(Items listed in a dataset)
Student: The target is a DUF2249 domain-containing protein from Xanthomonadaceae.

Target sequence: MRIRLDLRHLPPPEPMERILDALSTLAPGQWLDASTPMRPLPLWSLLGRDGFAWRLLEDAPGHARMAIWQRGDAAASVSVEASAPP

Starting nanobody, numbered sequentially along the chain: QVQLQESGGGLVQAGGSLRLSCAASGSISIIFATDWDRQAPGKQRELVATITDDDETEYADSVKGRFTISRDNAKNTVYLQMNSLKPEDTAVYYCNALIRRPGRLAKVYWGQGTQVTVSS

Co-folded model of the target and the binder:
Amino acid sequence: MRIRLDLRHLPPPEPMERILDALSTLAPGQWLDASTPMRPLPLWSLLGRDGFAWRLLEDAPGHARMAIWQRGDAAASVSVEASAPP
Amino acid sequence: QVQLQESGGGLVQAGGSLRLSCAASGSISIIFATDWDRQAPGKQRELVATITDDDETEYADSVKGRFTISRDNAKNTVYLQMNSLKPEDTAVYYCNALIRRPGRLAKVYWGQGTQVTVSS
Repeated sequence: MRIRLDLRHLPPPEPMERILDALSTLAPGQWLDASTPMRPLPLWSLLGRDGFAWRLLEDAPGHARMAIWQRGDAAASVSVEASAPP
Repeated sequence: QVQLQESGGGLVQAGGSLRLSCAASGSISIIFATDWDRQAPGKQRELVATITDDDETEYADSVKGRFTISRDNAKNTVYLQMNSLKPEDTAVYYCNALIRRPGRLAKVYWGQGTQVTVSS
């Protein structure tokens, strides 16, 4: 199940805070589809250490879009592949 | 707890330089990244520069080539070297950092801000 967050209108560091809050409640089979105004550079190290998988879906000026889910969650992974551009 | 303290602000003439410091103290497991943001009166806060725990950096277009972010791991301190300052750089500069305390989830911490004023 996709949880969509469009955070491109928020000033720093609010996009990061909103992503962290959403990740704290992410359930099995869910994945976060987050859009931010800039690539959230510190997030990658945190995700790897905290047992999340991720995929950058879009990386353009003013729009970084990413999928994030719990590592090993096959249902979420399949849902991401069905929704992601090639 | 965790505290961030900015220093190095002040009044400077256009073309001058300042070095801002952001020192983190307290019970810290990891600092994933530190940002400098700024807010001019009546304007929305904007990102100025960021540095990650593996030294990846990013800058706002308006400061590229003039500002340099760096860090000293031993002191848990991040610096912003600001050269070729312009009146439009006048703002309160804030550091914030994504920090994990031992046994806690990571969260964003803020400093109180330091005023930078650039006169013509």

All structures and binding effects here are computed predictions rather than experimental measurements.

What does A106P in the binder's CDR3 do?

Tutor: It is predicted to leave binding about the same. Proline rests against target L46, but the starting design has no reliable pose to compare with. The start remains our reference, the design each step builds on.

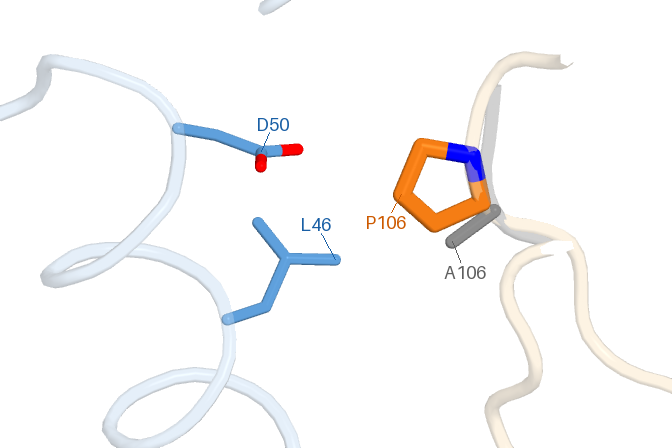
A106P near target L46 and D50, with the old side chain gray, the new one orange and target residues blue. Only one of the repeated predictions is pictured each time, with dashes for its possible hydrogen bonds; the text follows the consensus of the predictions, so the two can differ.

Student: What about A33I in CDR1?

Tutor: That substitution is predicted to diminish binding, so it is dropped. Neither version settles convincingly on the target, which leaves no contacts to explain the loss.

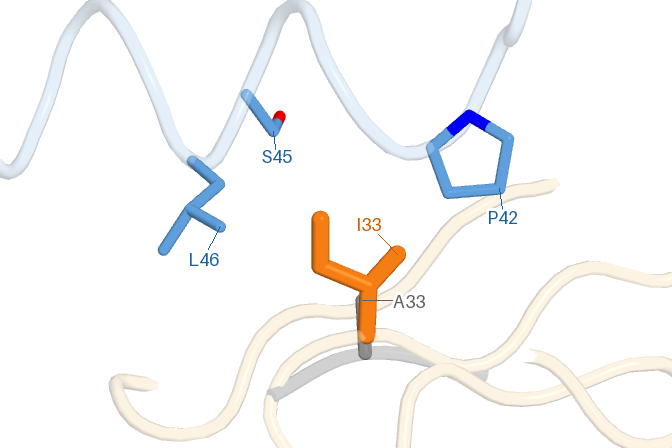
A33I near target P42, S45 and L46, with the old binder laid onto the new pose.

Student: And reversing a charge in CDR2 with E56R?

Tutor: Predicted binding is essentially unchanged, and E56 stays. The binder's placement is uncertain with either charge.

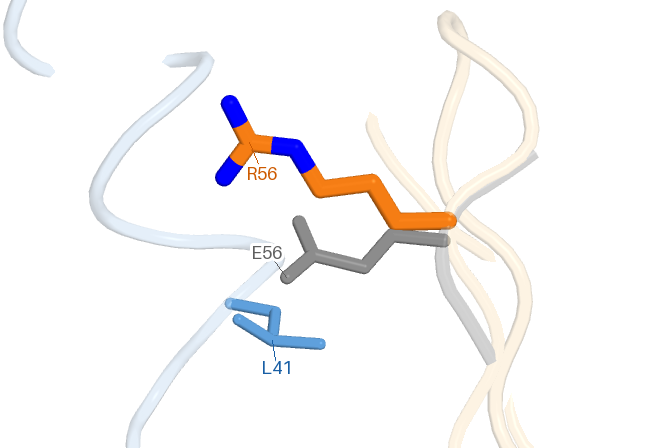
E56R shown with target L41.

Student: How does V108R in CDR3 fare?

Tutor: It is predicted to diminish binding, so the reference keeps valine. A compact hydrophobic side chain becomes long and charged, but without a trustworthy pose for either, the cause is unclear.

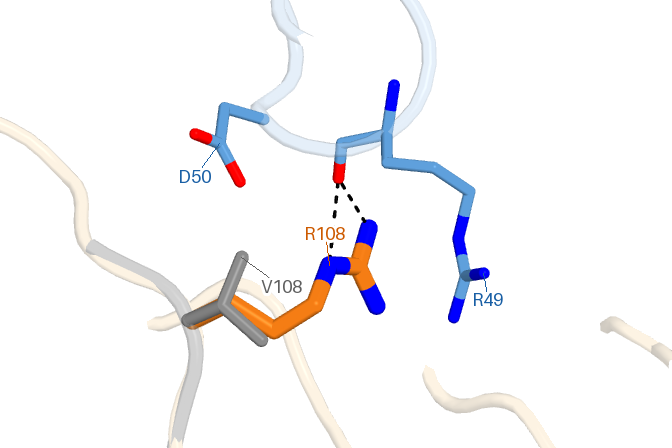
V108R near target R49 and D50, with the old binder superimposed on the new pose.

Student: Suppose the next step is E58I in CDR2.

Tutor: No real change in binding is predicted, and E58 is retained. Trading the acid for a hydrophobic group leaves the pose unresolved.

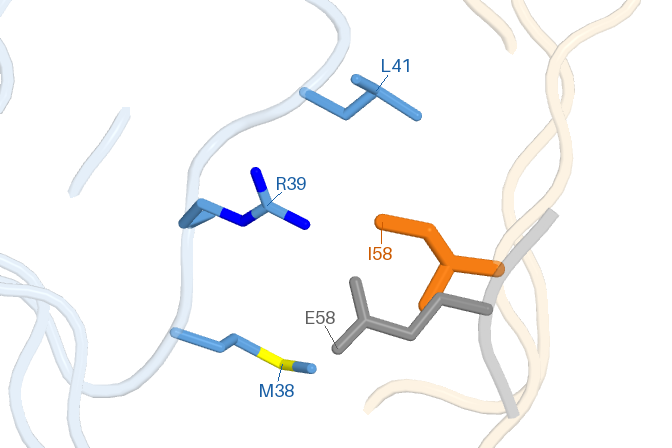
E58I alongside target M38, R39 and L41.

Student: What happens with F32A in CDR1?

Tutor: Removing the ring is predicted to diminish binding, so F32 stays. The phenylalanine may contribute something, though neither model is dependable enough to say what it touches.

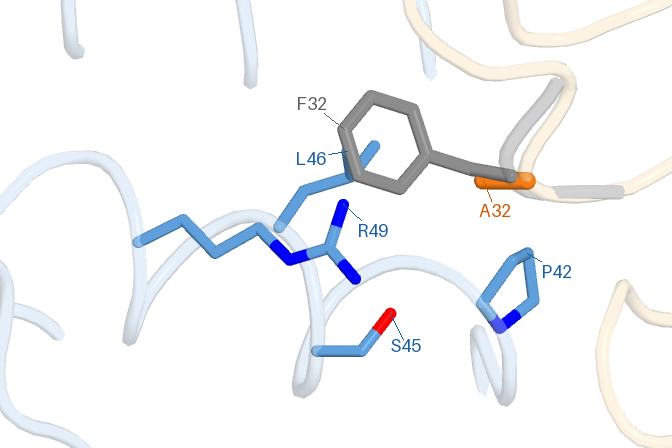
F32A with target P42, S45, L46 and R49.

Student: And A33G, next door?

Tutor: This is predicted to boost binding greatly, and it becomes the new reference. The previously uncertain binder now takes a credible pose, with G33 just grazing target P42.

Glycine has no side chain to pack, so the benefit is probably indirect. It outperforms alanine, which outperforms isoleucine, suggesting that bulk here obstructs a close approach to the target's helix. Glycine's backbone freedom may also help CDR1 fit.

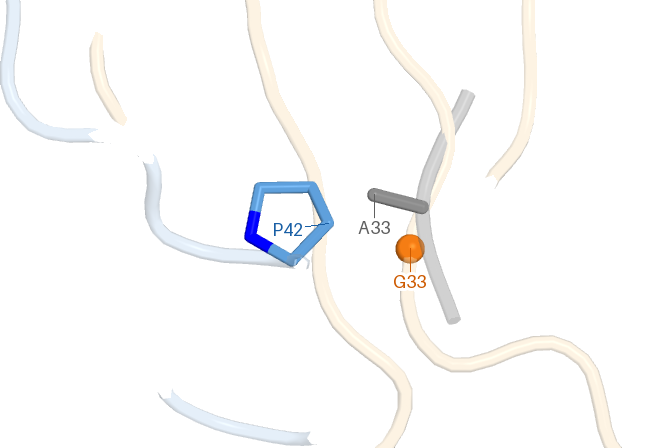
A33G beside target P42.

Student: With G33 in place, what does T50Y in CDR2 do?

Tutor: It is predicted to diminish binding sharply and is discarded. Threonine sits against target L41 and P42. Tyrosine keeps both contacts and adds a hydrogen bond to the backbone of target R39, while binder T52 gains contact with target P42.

PROBLEM: All of the data should come back exactly as written, but without pictures.

ANSWER SECTION:
Student: The target is a DUF2249 domain-containing protein from Xanthomonadaceae.

Target sequence: MRIRLDLRHLPPPEPMERILDALSTLAPGQWLDASTPMRPLPLWSLLGRDGFAWRLLEDAPGHARMAIWQRGDAAASVSVEASAPP

Starting nanobody, numbered sequentially along the chain: QVQLQESGGGLVQAGGSLRLSCAASGSISIIFATDWDRQAPGKQRELVATITDDDETEYADSVKGRFTISRDNAKNTVYLQMNSLKPEDTAVYYCNALIRRPGRLAKVYWGQGTQVTVSS

Co-folded model of the target and the binder:
Amino acid sequence: MRIRLDLRHLPPPEPMERILDALSTLAPGQWLDASTPMRPLPLWSLLGRDGFAWRLLEDAPGHARMAIWQRGDAAASVSVEASAPP
Amino acid sequence: QVQLQESGGGLVQAGGSLRLSCAASGSISIIFATDWDRQAPGKQRELVATITDDDETEYADSVKGRFTISRDNAKNTVYLQMNSLKPEDTAVYYCNALIRRPGRLAKVYWGQGTQVTVSS
Repeated sequence: MRIRLDLRHLPPPEPMERILDALSTLAPGQWLDASTPMRPLPLWSLLGRDGFAWRLLEDAPGHARMAIWQRGDAAASVSVEASAPP
Repeated sequence: QVQLQESGGGLVQAGGSLRLSCAASGSISIIFATDWDRQAPGKQRELVATITDDDETEYADSVKGRFTISRDNAKNTVYLQMNSLKPEDTAVYYCNALIRRPGRLAKVYWGQGTQVTVSS
């Protein structure tokens, strides 16, 4: 199940805070589809250490879009592949 | 707890330089990244520069080539070297950092801000 967050209108560091809050409640089979105004550079190290998988879906000026889910969650992974551009 | 303290602000003439410091103290497991943001009166806060725990950096277009972010791991301190300052750089500069305390989830911490004023 996709949880969509469009955070491109928020000033720093609010996009990061909103992503962290959403990740704290992410359930099995869910994945976060987050859009931010800039690539959230510190997030990658945190995700790897905290047992999340991720995929950058879009990386353009003013729009970084990413999928994030719990590592090993096959249902979420399949849902991401069905929704992601090639 | 965790505290961030900015220093190095002040009044400077256009073309001058300042070095801002952001020192983190307290019970810290990891600092994933530190940002400098700024807010001019009546304007929305904007990102100025960021540095990650593996030294990846990013800058706002308006400061590229003039500002340099760096860090000293031993002191848990991040610096912003600001050269070729312009009146439009006048703002309160804030550091914030994504920090994990031992046994806690990571969260964003803020400093109180330091005023930078650039006169013509």

All structures and binding effects here are computed predictions rather than experimental measurements.

What does A106P in the binder's CDR3 do?

Tutor: It is predicted to leave binding about the same. Proline rests against target L46, but the starting design has no reliable pose to compare with. The start remains our reference, the design each step builds on.

A106P near target L46 and D50, with the old side chain gray, the new one orange and target residues blue. Only one of the repeated predictions is pictured each time, with dashes for its possible hydrogen bonds; the text follows the consensus of the predictions, so the two can differ.

Student: What about A33I in CDR1?

Tutor: That substitution is predicted to diminish binding, so it is dropped. Neither version settles convincingly on the target, which leaves no contacts to explain the loss.

A33I near target P42, S45 and L46, with the old binder laid onto the new pose.

Student: And reversing a charge in CDR2 with E56R?

Tutor: Predicted binding is essentially unchanged, and E56 stays. The binder's placement is uncertain with either charge.

E56R shown with target L41.

Student: How does V108R in CDR3 fare?

Tutor: It is predicted to diminish binding, so the reference keeps valine. A compact hydrophobic side chain becomes long and charged, but without a trustworthy pose for either, the cause is unclear.

V108R near target R49 and D50, with the old binder superimposed on the new pose.

Student: Suppose the next step is E58I in CDR2.

Tutor: No real change in binding is predicted, and E58 is retained. Trading the acid for a hydrophobic group leaves the pose unresolved.

E58I alongside target M38, R39 and L41.

Student: What happens with F32A in CDR1?

Tutor: Removing the ring is predicted to diminish binding, so F32 stays. The phenylalanine may contribute something, though neither model is dependable enough to say what it touches.

F32A with target P42, S45, L46 and R49.

Student: And A33G, next door?

Tutor: This is predicted to boost binding greatly, and it becomes the new reference. The previously uncertain binder now takes a credible pose, with G33 just grazing target P42.

Glycine has no side chain to pack, so the benefit is probably indirect. It outperforms alanine, which outperforms isoleucine, suggesting that bulk here obstructs a close approach to the target's helix. Glycine's backbone freedom may also help CDR1 fit.

A33G beside target P42.

Student: With G33 in place, what does T50Y in CDR2 do?

Tutor: It is predicted to diminish binding sharply and is discarded. Threonine sits against target L41 and P42. Tyrosine keeps both contacts and adds a hydrogen bond to the backbone of target R39, while binder T52 gains contact with target P42.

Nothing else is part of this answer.